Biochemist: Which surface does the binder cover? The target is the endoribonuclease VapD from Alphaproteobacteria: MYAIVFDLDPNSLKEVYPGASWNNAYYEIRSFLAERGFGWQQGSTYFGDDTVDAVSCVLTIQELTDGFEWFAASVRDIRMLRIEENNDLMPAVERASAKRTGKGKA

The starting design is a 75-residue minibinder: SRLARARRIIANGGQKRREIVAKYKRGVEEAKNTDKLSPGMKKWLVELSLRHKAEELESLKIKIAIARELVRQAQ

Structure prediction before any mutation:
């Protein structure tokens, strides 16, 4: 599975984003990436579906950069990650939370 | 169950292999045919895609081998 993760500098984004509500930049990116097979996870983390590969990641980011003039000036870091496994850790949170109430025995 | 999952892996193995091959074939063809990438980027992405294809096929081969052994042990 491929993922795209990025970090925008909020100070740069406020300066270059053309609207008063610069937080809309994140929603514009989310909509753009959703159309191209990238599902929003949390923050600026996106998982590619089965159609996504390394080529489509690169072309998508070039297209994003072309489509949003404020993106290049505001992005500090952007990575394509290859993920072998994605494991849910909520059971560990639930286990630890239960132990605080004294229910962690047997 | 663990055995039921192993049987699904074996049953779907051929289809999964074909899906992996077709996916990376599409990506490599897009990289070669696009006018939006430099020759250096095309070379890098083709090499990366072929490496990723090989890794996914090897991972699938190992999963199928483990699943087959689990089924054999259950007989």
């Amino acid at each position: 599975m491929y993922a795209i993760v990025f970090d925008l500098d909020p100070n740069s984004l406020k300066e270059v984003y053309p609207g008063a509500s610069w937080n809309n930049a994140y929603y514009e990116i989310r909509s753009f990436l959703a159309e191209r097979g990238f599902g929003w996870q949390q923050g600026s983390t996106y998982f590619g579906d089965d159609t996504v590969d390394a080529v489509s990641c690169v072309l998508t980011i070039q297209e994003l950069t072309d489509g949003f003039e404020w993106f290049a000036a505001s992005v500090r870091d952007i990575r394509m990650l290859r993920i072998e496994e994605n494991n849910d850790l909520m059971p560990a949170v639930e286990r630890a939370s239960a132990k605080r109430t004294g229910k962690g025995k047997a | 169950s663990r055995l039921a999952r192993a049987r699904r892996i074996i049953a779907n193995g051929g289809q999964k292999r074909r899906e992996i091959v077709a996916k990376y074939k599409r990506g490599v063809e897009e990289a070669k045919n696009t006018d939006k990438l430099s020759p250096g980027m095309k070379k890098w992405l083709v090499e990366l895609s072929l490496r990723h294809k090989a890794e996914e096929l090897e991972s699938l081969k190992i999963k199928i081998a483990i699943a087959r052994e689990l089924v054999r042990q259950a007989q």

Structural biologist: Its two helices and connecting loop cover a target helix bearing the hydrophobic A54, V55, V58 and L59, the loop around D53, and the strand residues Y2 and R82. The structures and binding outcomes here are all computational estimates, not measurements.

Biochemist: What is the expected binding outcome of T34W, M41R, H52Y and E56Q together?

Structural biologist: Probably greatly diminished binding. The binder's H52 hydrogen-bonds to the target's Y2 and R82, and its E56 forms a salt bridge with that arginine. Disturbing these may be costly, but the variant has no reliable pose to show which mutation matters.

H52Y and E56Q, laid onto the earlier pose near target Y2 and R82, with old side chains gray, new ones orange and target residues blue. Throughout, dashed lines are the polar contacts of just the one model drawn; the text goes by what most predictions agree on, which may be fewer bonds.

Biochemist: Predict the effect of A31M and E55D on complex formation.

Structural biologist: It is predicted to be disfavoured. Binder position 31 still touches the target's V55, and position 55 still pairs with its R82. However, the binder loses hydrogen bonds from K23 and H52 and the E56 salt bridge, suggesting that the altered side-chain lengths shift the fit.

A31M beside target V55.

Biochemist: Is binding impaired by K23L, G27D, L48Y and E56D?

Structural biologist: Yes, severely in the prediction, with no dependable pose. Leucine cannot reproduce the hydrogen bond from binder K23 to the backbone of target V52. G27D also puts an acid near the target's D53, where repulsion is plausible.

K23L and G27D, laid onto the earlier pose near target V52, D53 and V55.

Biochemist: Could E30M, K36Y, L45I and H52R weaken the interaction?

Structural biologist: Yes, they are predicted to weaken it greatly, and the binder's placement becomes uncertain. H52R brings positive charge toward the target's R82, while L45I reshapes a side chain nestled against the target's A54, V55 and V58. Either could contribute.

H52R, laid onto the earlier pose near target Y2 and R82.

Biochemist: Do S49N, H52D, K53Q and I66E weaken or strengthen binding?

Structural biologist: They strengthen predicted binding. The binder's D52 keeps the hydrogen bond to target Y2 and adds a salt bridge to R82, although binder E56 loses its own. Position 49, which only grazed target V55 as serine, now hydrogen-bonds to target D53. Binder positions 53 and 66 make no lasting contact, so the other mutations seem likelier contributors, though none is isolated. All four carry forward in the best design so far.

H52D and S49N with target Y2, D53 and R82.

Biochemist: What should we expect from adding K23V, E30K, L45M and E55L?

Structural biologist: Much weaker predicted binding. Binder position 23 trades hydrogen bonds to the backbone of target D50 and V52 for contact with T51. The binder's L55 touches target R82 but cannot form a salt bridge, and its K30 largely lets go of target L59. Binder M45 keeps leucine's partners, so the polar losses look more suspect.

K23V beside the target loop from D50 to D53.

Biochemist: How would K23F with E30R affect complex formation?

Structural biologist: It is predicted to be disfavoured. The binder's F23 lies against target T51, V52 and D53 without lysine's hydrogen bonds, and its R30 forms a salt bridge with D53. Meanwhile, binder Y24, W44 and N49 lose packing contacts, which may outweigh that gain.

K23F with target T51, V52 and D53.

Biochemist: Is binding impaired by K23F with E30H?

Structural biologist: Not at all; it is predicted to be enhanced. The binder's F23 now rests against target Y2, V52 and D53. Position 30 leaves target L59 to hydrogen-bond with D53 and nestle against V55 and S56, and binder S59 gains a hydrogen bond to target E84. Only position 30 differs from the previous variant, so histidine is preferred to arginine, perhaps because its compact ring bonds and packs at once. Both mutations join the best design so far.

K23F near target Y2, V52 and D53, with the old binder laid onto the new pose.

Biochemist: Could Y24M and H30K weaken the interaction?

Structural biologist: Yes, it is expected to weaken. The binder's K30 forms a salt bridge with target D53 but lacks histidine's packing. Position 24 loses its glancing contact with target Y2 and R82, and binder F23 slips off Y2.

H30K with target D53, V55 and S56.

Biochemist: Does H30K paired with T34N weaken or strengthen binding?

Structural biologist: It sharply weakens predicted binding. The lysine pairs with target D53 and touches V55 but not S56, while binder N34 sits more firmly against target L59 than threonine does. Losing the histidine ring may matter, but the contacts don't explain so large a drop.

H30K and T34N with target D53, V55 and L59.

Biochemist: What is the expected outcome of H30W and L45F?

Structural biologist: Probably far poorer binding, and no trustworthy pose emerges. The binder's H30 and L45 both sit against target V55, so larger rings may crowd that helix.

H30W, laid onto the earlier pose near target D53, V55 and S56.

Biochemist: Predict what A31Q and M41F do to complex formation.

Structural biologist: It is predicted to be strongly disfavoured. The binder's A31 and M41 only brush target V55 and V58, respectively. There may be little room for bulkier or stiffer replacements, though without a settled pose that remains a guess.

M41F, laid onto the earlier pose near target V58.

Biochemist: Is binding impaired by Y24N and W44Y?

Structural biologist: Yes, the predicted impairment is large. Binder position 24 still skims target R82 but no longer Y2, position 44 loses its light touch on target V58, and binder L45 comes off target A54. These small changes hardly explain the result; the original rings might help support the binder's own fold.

Exercise.
Isolate each line of the listing above that includes "formation". Copy it.

Answer to the exercise.
Biochemist: Predict the effect of A31M and E55D on complex formation.
Biochemist: How would K23F with E30R affect complex formation?
Biochemist: Predict what A31Q and M41F do to complex formation.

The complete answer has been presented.